EXERCISE |
Would you please transcribe the records below exactly, leaving out the pictures?

MATERIAL TO PROCESS |
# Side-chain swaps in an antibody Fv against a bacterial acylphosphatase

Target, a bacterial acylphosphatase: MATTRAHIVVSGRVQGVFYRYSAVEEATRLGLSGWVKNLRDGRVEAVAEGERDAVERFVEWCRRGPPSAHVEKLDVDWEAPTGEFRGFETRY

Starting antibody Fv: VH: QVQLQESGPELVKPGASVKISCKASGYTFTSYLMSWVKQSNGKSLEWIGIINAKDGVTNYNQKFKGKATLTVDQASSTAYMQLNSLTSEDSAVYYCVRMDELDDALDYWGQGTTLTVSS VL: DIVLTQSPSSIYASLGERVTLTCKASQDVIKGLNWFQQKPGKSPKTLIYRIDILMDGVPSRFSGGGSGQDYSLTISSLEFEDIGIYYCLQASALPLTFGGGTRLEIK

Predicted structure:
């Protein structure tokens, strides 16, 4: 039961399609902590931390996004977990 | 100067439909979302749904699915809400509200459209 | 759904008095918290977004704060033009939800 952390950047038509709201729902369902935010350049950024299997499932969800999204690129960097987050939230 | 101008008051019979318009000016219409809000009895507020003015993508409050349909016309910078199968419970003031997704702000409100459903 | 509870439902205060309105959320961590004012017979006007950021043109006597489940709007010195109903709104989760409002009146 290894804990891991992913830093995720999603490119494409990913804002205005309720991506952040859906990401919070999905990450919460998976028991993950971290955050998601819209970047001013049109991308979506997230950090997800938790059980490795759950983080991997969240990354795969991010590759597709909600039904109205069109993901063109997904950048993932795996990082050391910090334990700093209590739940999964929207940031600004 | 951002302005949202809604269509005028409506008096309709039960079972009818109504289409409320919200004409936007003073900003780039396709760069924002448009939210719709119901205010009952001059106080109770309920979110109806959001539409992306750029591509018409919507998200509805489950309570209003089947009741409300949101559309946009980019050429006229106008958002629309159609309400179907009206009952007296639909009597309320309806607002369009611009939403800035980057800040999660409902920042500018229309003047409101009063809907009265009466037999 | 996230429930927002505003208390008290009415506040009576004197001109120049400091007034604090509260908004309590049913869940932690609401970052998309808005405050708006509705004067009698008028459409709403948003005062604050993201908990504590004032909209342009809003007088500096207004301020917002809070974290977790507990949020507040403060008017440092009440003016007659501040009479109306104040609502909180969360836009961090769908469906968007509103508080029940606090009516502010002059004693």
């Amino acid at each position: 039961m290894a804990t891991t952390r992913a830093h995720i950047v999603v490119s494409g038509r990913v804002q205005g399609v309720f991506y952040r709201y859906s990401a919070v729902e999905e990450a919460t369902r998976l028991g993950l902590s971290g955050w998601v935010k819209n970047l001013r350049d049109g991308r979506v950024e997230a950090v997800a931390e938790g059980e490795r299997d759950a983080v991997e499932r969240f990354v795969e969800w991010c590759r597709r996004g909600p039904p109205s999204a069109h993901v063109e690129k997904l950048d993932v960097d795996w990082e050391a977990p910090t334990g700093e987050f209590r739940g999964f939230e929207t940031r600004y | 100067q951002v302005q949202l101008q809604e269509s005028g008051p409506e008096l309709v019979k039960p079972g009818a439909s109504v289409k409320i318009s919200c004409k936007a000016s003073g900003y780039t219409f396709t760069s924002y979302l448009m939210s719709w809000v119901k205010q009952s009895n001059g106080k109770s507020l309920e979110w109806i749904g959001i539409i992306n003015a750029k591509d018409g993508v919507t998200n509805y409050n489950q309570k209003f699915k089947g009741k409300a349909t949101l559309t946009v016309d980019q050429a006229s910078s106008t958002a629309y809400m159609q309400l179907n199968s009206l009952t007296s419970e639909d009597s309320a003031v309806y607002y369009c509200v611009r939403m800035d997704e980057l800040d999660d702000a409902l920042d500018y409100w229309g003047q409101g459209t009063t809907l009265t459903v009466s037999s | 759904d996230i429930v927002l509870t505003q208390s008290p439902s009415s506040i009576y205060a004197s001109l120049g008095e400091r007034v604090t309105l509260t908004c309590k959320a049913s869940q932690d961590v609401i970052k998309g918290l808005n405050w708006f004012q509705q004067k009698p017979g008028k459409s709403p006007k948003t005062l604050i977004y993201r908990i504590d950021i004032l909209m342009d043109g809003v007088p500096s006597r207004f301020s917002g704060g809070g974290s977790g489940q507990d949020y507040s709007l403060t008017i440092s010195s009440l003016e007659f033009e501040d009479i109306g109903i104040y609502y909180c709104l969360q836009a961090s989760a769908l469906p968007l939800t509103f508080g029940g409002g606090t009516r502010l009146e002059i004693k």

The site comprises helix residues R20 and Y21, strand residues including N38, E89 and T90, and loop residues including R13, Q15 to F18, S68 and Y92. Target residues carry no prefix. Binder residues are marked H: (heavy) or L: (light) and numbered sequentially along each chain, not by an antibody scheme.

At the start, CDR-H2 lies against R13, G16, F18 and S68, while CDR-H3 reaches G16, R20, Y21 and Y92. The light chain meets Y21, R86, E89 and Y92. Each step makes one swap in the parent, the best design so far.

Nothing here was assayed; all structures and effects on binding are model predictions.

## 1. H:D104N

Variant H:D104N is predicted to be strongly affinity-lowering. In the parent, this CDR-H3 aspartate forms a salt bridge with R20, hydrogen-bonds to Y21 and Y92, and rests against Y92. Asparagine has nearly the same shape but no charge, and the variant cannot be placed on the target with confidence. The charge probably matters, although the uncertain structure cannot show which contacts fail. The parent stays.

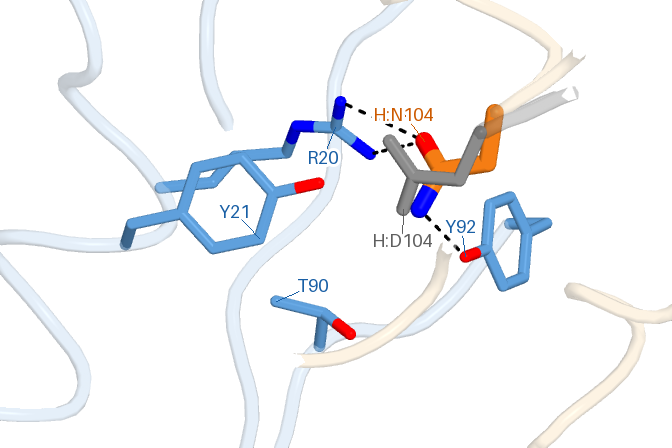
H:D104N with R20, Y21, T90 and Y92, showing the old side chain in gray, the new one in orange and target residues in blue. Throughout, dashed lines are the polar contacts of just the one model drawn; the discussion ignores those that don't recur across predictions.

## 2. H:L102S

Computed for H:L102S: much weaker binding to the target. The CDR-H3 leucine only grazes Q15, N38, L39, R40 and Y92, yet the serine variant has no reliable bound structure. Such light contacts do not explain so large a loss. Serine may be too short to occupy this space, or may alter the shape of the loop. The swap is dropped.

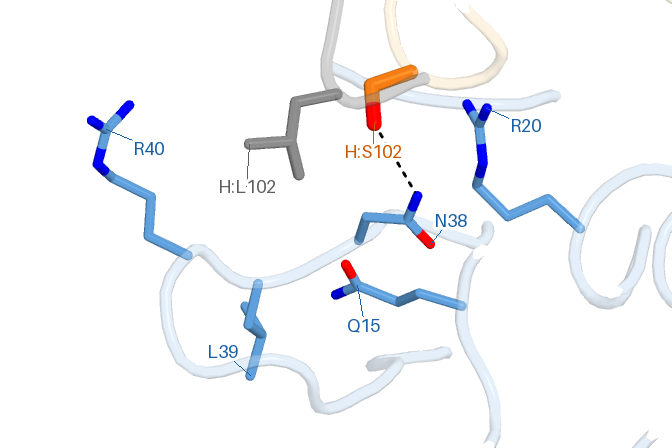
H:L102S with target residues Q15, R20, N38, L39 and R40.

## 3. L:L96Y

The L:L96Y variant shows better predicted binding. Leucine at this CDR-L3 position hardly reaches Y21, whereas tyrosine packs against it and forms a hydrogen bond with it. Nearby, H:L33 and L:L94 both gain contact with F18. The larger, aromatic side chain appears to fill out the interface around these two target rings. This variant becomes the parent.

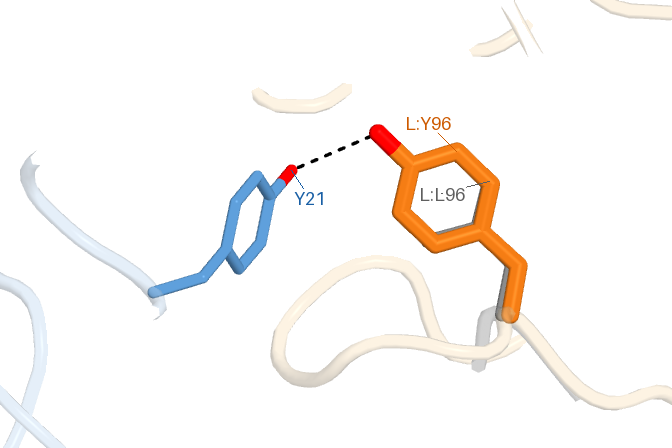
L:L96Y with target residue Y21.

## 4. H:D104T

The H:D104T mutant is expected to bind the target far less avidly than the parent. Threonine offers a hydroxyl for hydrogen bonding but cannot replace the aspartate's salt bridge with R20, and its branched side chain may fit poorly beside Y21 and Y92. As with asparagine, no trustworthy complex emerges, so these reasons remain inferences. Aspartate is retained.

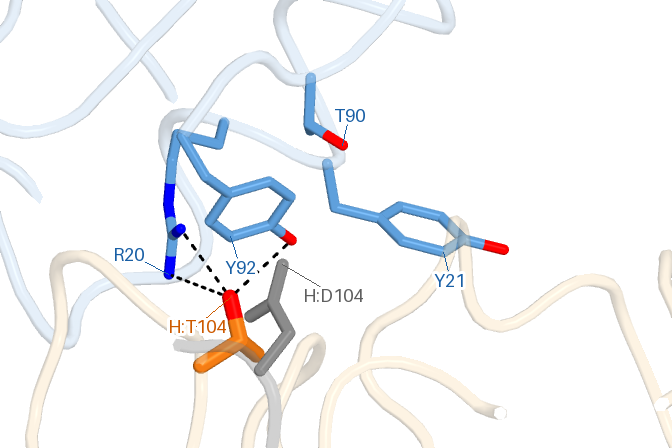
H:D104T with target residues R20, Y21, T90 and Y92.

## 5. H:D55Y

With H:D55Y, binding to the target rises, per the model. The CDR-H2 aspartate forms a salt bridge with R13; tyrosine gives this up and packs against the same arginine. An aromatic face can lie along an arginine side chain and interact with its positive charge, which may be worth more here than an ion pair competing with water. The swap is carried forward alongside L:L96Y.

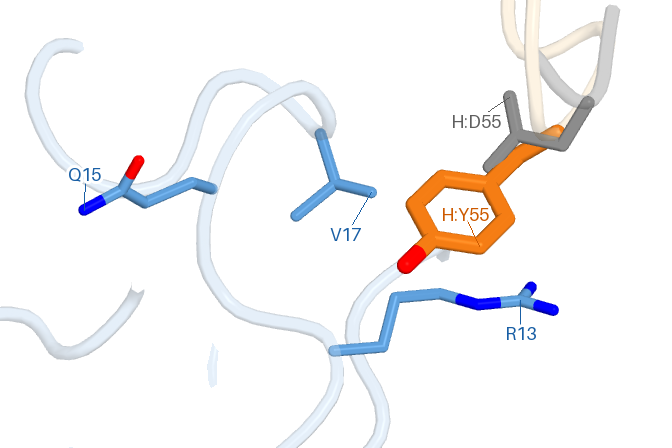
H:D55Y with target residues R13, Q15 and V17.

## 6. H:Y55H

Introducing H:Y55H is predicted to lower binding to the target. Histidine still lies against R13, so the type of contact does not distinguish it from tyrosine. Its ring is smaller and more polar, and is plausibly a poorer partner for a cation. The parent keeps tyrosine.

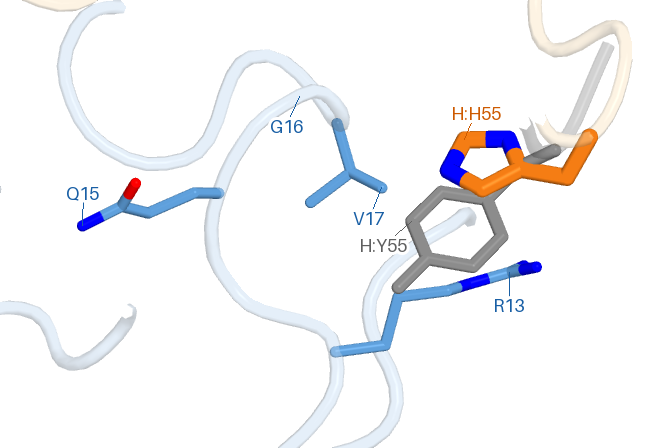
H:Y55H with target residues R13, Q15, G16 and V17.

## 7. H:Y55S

YOUR RESPONSE |
# Side-chain swaps in an antibody Fv against a bacterial acylphosphatase

Target, a bacterial acylphosphatase: MATTRAHIVVSGRVQGVFYRYSAVEEATRLGLSGWVKNLRDGRVEAVAEGERDAVERFVEWCRRGPPSAHVEKLDVDWEAPTGEFRGFETRY

Starting antibody Fv: VH: QVQLQESGPELVKPGASVKISCKASGYTFTSYLMSWVKQSNGKSLEWIGIINAKDGVTNYNQKFKGKATLTVDQASSTAYMQLNSLTSEDSAVYYCVRMDELDDALDYWGQGTTLTVSS VL: DIVLTQSPSSIYASLGERVTLTCKASQDVIKGLNWFQQKPGKSPKTLIYRIDILMDGVPSRFSGGGSGQDYSLTISSLEFEDIGIYYCLQASALPLTFGGGTRLEIK

Predicted structure:
């Protein structure tokens, strides 16, 4: 039961399609902590931390996004977990 | 100067439909979302749904699915809400509200459209 | 759904008095918290977004704060033009939800 952390950047038509709201729902369902935010350049950024299997499932969800999204690129960097987050939230 | 101008008051019979318009000016219409809000009895507020003015993508409050349909016309910078199968419970003031997704702000409100459903 | 509870439902205060309105959320961590004012017979006007950021043109006597489940709007010195109903709104989760409002009146 290894804990891991992913830093995720999603490119494409990913804002205005309720991506952040859906990401919070999905990450919460998976028991993950971290955050998601819209970047001013049109991308979506997230950090997800938790059980490795759950983080991997969240990354795969991010590759597709909600039904109205069109993901063109997904950048993932795996990082050391910090334990700093209590739940999964929207940031600004 | 951002302005949202809604269509005028409506008096309709039960079972009818109504289409409320919200004409936007003073900003780039396709760069924002448009939210719709119901205010009952001059106080109770309920979110109806959001539409992306750029591509018409919507998200509805489950309570209003089947009741409300949101559309946009980019050429006229106008958002629309159609309400179907009206009952007296639909009597309320309806607002369009611009939403800035980057800040999660409902920042500018229309003047409101009063809907009265009466037999 | 996230429930927002505003208390008290009415506040009576004197001109120049400091007034604090509260908004309590049913869940932690609401970052998309808005405050708006509705004067009698008028459409709403948003005062604050993201908990504590004032909209342009809003007088500096207004301020917002809070974290977790507990949020507040403060008017440092009440003016007659501040009479109306104040609502909180969360836009961090769908469906968007509103508080029940606090009516502010002059004693």
């Amino acid at each position: 039961m290894a804990t891991t952390r992913a830093h995720i950047v999603v490119s494409g038509r990913v804002q205005g399609v309720f991506y952040r709201y859906s990401a919070v729902e999905e990450a919460t369902r998976l028991g993950l902590s971290g955050w998601v935010k819209n970047l001013r350049d049109g991308r979506v950024e997230a950090v997800a931390e938790g059980e490795r299997d759950a983080v991997e499932r969240f990354v795969e969800w991010c590759r597709r996004g909600p039904p109205s999204a069109h993901v063109e690129k997904l950048d993932v960097d795996w990082e050391a977990p910090t334990g700093e987050f209590r739940g999964f939230e929207t940031r600004y | 100067q951002v302005q949202l101008q809604e269509s005028g008051p409506e008096l309709v019979k039960p079972g009818a439909s109504v289409k409320i318009s919200c004409k936007a000016s003073g900003y780039t219409f396709t760069s924002y979302l448009m939210s719709w809000v119901k205010q009952s009895n001059g106080k109770s507020l309920e979110w109806i749904g959001i539409i992306n003015a750029k591509d018409g993508v919507t998200n509805y409050n489950q309570k209003f699915k089947g009741k409300a349909t949101l559309t946009v016309d980019q050429a006229s910078s106008t958002a629309y809400m159609q309400l179907n199968s009206l009952t007296s419970e639909d009597s309320a003031v309806y607002y369009c509200v611009r939403m800035d997704e980057l800040d999660d702000a409902l920042d500018y409100w229309g003047q409101g459209t009063t809907l009265t459903v009466s037999s | 759904d996230i429930v927002l509870t505003q208390s008290p439902s009415s506040i009576y205060a004197s001109l120049g008095e400091r007034v604090t309105l509260t908004c309590k959320a049913s869940q932690d961590v609401i970052k998309g918290l808005n405050w708006f004012q509705q004067k009698p017979g008028k459409s709403p006007k948003t005062l604050i977004y993201r908990i504590d950021i004032l909209m342009d043109g809003v007088p500096s006597r207004f301020s917002g704060g809070g974290s977790g489940q507990d949020y507040s709007l403060t008017i440092s010195s009440l003016e007659f033009e501040d009479i109306g109903i104040y609502y909180c709104l969360q836009a961090s989760a769908l469906p968007l939800t509103f508080g029940g409002g606090t009516r502010l009146e002059i004693k």

The site comprises helix residues R20 and Y21, strand residues including N38, E89 and T90, and loop residues including R13, Q15 to F18, S68 and Y92. Target residues carry no prefix. Binder residues are marked H: (heavy) or L: (light) and numbered sequentially along each chain, not by an antibody scheme.

At the start, CDR-H2 lies against R13, G16, F18 and S68, while CDR-H3 reaches G16, R20, Y21 and Y92. The light chain meets Y21, R86, E89 and Y92. Each step makes one swap in the parent, the best design so far.

Nothing here was assayed; all structures and effects on binding are model predictions.

## 1. H:D104N

Variant H:D104N is predicted to be strongly affinity-lowering. In the parent, this CDR-H3 aspartate forms a salt bridge with R20, hydrogen-bonds to Y21 and Y92, and rests against Y92. Asparagine has nearly the same shape but no charge, and the variant cannot be placed on the target with confidence. The charge probably matters, although the uncertain structure cannot show which contacts fail. The parent stays.

H:D104N with R20, Y21, T90 and Y92, showing the old side chain in gray, the new one in orange and target residues in blue. Throughout, dashed lines are the polar contacts of just the one model drawn; the discussion ignores those that don't recur across predictions.

## 2. H:L102S

Computed for H:L102S: much weaker binding to the target. The CDR-H3 leucine only grazes Q15, N38, L39, R40 and Y92, yet the serine variant has no reliable bound structure. Such light contacts do not explain so large a loss. Serine may be too short to occupy this space, or may alter the shape of the loop. The swap is dropped.

H:L102S with target residues Q15, R20, N38, L39 and R40.

## 3. L:L96Y

The L:L96Y variant shows better predicted binding. Leucine at this CDR-L3 position hardly reaches Y21, whereas tyrosine packs against it and forms a hydrogen bond with it. Nearby, H:L33 and L:L94 both gain contact with F18. The larger, aromatic side chain appears to fill out the interface around these two target rings. This variant becomes the parent.

L:L96Y with target residue Y21.

## 4. H:D104T

The H:D104T mutant is expected to bind the target far less avidly than the parent. Threonine offers a hydroxyl for hydrogen bonding but cannot replace the aspartate's salt bridge with R20, and its branched side chain may fit poorly beside Y21 and Y92. As with asparagine, no trustworthy complex emerges, so these reasons remain inferences. Aspartate is retained.

H:D104T with target residues R20, Y21, T90 and Y92.

## 5. H:D55Y

With H:D55Y, binding to the target rises, per the model. The CDR-H2 aspartate forms a salt bridge with R13; tyrosine gives this up and packs against the same arginine. An aromatic face can lie along an arginine side chain and interact with its positive charge, which may be worth more here than an ion pair competing with water. The swap is carried forward alongside L:L96Y.

H:D55Y with target residues R13, Q15 and V17.

## 6. H:Y55H

Introducing H:Y55H is predicted to lower binding to the target. Histidine still lies against R13, so the type of contact does not distinguish it from tyrosine. Its ring is smaller and more polar, and is plausibly a poorer partner for a cation. The parent keeps tyrosine.

H:Y55H with target residues R13, Q15, G16 and V17.

## 7. H:Y55S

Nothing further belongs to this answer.